> **Task goal**
Below are the entries; return every line among them that holds the word "measured".

> **Collected data**
* * *

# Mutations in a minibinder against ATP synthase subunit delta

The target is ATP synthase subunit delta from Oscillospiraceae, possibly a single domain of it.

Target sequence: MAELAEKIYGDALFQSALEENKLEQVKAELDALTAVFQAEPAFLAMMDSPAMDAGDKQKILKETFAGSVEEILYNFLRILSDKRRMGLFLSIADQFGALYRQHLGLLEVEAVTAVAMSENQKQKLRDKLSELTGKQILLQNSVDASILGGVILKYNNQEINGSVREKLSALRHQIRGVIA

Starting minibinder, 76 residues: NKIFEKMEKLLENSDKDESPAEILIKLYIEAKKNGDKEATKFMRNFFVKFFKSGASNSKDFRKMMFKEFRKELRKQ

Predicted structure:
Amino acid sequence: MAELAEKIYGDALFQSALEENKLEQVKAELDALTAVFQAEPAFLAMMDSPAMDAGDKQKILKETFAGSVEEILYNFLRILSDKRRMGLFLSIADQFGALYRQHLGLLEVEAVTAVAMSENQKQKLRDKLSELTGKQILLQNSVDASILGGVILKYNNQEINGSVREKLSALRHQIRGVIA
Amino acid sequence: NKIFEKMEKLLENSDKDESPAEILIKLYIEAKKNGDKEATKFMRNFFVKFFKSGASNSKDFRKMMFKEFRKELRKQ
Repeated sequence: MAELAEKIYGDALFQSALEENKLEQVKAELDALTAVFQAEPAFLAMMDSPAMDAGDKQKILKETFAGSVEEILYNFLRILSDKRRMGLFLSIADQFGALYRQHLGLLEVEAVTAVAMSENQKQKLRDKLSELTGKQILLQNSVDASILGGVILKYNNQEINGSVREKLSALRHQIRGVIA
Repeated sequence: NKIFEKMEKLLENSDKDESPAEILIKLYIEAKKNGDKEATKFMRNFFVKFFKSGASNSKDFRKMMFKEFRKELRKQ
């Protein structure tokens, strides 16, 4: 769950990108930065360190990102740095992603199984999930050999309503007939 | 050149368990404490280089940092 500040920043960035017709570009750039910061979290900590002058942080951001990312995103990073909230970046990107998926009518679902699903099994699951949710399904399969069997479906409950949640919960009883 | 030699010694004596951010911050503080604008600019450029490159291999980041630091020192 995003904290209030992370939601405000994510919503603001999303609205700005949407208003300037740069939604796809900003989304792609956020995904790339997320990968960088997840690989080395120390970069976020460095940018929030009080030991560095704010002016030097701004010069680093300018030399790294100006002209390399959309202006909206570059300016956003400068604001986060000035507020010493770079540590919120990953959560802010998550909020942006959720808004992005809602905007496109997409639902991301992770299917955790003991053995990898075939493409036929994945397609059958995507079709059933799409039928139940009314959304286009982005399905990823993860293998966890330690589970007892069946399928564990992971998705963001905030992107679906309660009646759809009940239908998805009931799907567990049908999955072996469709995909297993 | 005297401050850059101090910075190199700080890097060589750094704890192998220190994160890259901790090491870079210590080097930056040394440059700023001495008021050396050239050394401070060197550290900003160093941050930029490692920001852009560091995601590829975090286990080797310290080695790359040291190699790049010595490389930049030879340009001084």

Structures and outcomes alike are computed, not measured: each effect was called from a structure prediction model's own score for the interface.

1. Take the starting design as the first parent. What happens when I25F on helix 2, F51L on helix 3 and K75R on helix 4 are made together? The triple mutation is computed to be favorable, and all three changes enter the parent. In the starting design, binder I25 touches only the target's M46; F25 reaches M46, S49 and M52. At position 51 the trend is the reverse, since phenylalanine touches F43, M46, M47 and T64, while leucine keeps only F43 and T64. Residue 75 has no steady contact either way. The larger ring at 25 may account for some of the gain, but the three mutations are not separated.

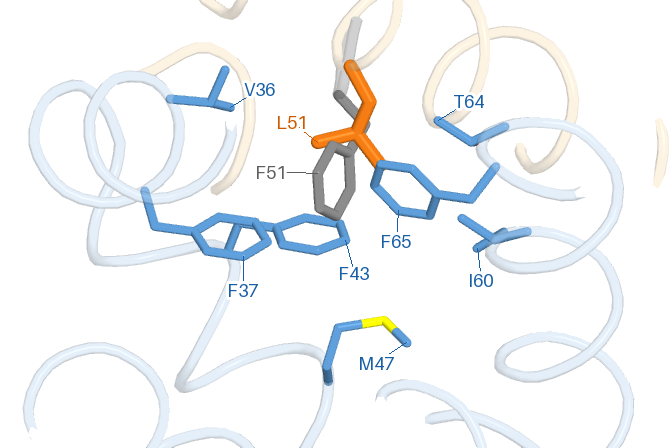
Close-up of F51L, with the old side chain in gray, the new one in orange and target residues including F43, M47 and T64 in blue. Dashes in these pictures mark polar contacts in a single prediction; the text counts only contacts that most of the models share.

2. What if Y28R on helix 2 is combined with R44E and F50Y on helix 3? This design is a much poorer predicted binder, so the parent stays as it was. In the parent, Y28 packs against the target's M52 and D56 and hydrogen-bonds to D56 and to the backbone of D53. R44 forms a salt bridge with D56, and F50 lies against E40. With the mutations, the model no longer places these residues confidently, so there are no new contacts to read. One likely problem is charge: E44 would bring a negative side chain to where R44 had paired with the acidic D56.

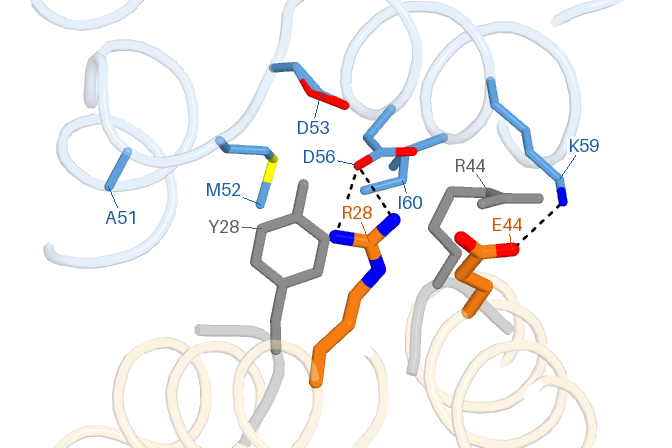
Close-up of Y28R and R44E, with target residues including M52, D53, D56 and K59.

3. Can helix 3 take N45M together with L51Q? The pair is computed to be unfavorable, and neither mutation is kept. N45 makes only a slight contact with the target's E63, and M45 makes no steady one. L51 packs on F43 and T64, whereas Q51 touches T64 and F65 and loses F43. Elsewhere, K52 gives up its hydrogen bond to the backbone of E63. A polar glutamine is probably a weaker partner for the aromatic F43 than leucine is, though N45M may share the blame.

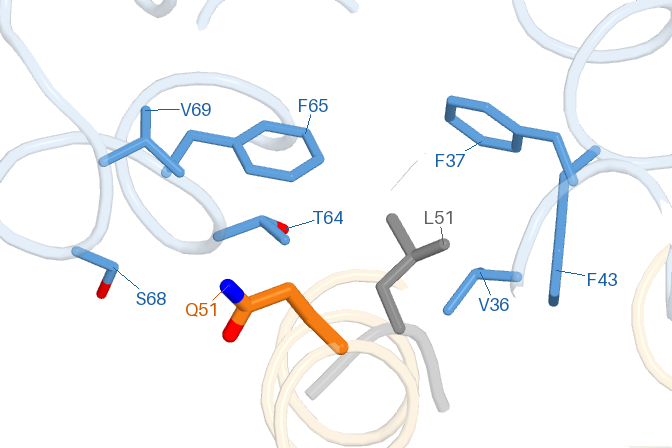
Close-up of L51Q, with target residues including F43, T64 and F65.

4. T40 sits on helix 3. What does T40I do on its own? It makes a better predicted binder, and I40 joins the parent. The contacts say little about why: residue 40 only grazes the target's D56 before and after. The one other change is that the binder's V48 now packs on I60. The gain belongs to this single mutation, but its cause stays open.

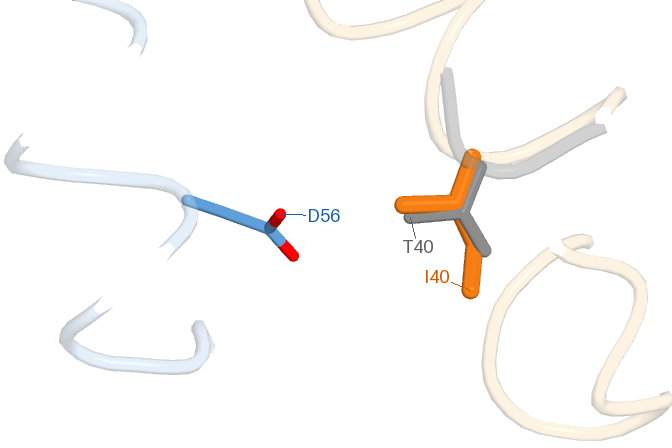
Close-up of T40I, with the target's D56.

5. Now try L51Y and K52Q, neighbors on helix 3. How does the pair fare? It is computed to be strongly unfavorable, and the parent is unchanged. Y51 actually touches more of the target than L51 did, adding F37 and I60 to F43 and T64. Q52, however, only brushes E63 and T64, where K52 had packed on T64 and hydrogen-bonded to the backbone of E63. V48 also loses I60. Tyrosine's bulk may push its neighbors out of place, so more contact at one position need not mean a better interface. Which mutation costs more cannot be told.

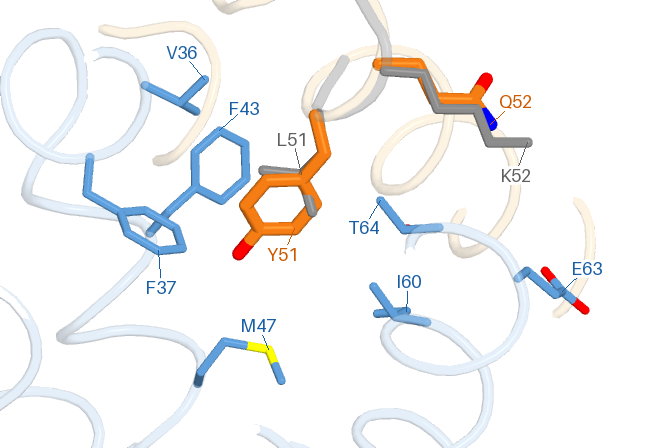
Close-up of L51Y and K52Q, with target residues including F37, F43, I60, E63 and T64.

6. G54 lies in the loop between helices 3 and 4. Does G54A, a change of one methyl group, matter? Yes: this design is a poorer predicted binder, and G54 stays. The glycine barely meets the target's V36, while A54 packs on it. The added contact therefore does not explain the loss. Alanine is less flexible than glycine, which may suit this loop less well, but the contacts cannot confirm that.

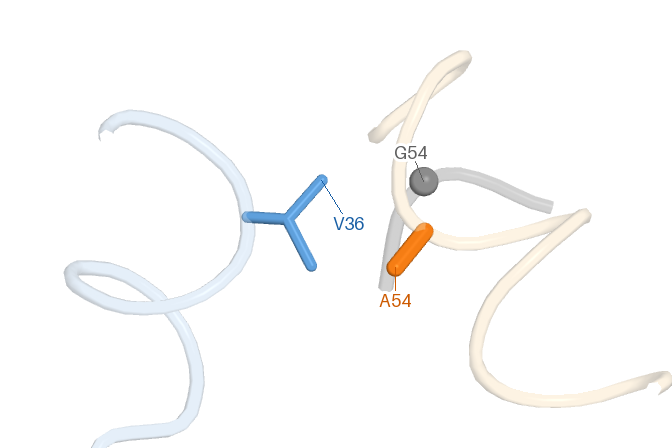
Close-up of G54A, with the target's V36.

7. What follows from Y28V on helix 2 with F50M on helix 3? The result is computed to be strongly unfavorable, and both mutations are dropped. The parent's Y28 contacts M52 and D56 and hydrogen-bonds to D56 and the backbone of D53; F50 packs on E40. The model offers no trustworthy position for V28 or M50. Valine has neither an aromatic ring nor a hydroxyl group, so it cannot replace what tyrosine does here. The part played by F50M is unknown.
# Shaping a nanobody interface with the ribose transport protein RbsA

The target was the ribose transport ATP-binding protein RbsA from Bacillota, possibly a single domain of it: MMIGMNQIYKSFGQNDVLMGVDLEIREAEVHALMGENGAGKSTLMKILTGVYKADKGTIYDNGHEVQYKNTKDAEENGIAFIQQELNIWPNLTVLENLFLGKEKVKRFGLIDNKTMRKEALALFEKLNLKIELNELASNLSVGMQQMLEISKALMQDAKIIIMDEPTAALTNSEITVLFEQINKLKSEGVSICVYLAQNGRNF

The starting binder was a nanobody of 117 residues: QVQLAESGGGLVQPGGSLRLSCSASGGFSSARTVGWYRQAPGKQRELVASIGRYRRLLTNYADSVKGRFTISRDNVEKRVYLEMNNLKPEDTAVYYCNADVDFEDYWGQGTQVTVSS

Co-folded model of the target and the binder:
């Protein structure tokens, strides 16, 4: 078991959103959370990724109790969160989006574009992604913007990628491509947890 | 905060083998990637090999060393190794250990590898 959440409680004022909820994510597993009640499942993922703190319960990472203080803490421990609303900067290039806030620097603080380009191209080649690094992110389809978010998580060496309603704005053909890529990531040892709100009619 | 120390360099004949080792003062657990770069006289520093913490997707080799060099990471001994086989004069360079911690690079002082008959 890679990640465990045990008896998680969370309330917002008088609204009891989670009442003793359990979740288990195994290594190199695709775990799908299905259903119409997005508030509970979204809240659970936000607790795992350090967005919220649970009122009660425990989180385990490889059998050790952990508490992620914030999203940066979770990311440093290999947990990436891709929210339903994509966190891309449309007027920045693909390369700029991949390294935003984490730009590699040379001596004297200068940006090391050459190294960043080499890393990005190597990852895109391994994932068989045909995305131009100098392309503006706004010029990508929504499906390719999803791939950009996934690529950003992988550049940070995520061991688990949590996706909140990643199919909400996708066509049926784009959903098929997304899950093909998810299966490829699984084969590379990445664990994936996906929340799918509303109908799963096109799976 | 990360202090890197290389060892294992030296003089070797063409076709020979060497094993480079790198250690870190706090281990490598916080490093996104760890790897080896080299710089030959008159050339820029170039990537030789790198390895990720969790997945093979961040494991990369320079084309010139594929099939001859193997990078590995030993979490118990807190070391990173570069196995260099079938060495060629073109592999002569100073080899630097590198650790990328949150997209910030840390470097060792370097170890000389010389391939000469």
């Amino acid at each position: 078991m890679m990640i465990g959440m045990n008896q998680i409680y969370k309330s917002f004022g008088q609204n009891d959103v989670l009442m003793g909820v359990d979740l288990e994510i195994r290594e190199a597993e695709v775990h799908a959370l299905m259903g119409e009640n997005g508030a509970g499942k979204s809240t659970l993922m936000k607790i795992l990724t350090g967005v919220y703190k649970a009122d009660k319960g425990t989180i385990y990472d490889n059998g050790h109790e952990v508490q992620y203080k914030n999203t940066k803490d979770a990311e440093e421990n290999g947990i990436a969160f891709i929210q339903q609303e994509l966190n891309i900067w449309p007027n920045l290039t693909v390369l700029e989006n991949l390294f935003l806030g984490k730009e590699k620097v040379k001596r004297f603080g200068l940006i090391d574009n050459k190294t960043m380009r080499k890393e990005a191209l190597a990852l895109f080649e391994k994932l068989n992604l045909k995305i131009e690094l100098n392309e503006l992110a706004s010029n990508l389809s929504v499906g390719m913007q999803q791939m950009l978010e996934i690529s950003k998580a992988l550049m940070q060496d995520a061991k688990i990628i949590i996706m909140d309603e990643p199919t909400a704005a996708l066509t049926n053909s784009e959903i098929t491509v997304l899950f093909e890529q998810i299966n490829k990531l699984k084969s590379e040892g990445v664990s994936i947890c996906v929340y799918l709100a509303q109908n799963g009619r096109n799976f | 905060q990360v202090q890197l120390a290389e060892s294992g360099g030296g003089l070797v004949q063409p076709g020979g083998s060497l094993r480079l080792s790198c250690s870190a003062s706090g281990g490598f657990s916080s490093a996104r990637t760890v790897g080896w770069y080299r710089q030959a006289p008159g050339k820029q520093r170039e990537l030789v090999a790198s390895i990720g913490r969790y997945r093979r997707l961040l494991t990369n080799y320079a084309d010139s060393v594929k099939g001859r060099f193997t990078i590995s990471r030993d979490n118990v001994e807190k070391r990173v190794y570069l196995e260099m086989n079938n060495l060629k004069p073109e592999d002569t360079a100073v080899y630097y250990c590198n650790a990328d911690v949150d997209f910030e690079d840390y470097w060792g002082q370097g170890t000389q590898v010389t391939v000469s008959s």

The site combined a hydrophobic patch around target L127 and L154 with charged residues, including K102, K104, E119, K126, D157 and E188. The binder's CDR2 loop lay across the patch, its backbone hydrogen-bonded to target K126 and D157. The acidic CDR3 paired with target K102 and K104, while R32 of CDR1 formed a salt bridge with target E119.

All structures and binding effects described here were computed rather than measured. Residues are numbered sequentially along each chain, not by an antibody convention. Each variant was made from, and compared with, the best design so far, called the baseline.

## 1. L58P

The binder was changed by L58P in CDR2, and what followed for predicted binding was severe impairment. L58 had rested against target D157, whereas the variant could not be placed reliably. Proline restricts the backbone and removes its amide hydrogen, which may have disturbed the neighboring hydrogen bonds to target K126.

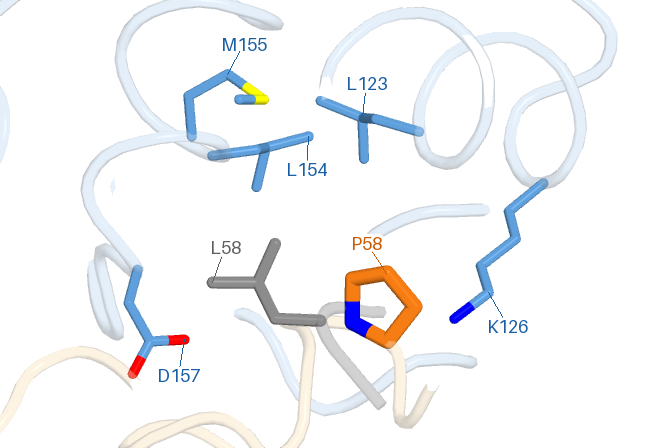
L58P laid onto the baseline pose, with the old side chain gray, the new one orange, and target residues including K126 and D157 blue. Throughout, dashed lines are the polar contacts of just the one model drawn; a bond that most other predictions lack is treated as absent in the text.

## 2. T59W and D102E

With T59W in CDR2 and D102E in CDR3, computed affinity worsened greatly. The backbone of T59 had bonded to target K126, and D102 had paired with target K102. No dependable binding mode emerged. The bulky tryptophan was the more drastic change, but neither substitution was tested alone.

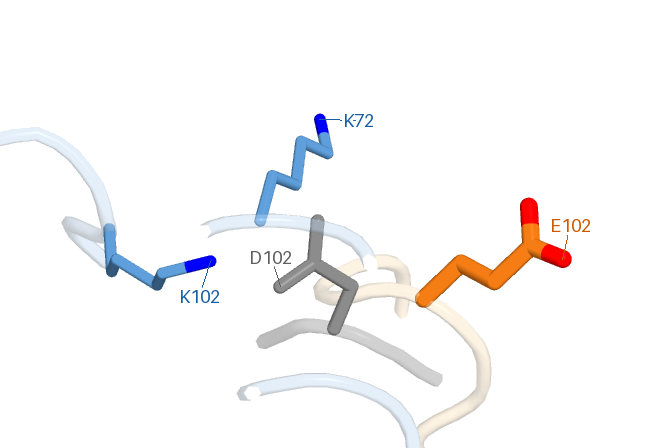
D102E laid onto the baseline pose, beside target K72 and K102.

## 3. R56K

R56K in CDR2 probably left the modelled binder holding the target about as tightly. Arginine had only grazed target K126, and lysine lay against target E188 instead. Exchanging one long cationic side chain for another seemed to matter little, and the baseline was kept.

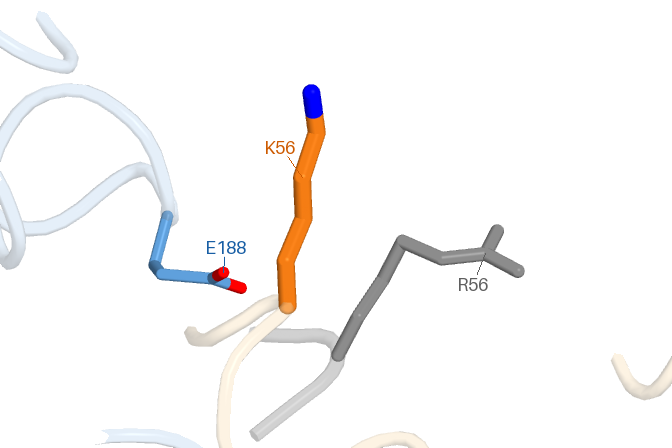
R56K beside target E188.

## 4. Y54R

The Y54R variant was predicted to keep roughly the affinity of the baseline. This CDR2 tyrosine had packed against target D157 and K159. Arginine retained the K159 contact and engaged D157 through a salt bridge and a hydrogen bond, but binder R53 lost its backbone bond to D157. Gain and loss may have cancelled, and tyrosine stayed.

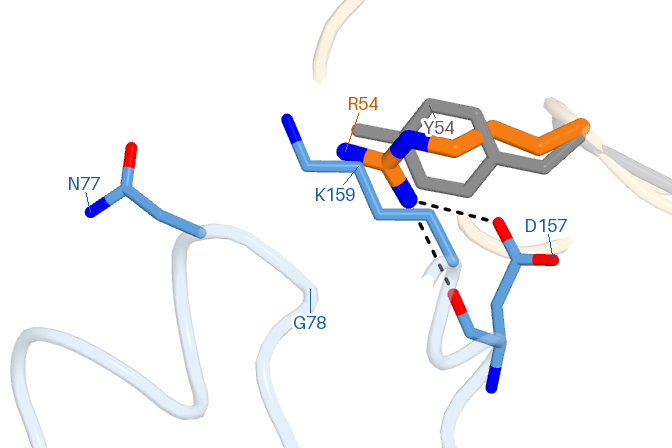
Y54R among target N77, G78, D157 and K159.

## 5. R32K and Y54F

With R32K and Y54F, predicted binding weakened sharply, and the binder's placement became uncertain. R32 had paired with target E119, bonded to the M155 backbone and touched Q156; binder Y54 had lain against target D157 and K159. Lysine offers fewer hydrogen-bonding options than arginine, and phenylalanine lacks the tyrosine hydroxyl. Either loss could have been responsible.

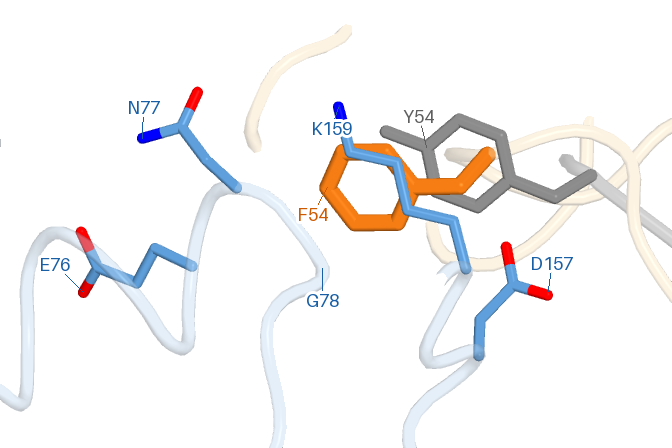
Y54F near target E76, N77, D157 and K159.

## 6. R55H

* * *

> **Response to this task**
Structures and outcomes alike are computed, not measured: each effect was called from a structure prediction model's own score for the interface.
All structures and binding effects described here were computed rather than measured. Residues are numbered sequentially along each chain, not by an antibody convention. Each variant was made from, and compared with, the best design so far, called the baseline.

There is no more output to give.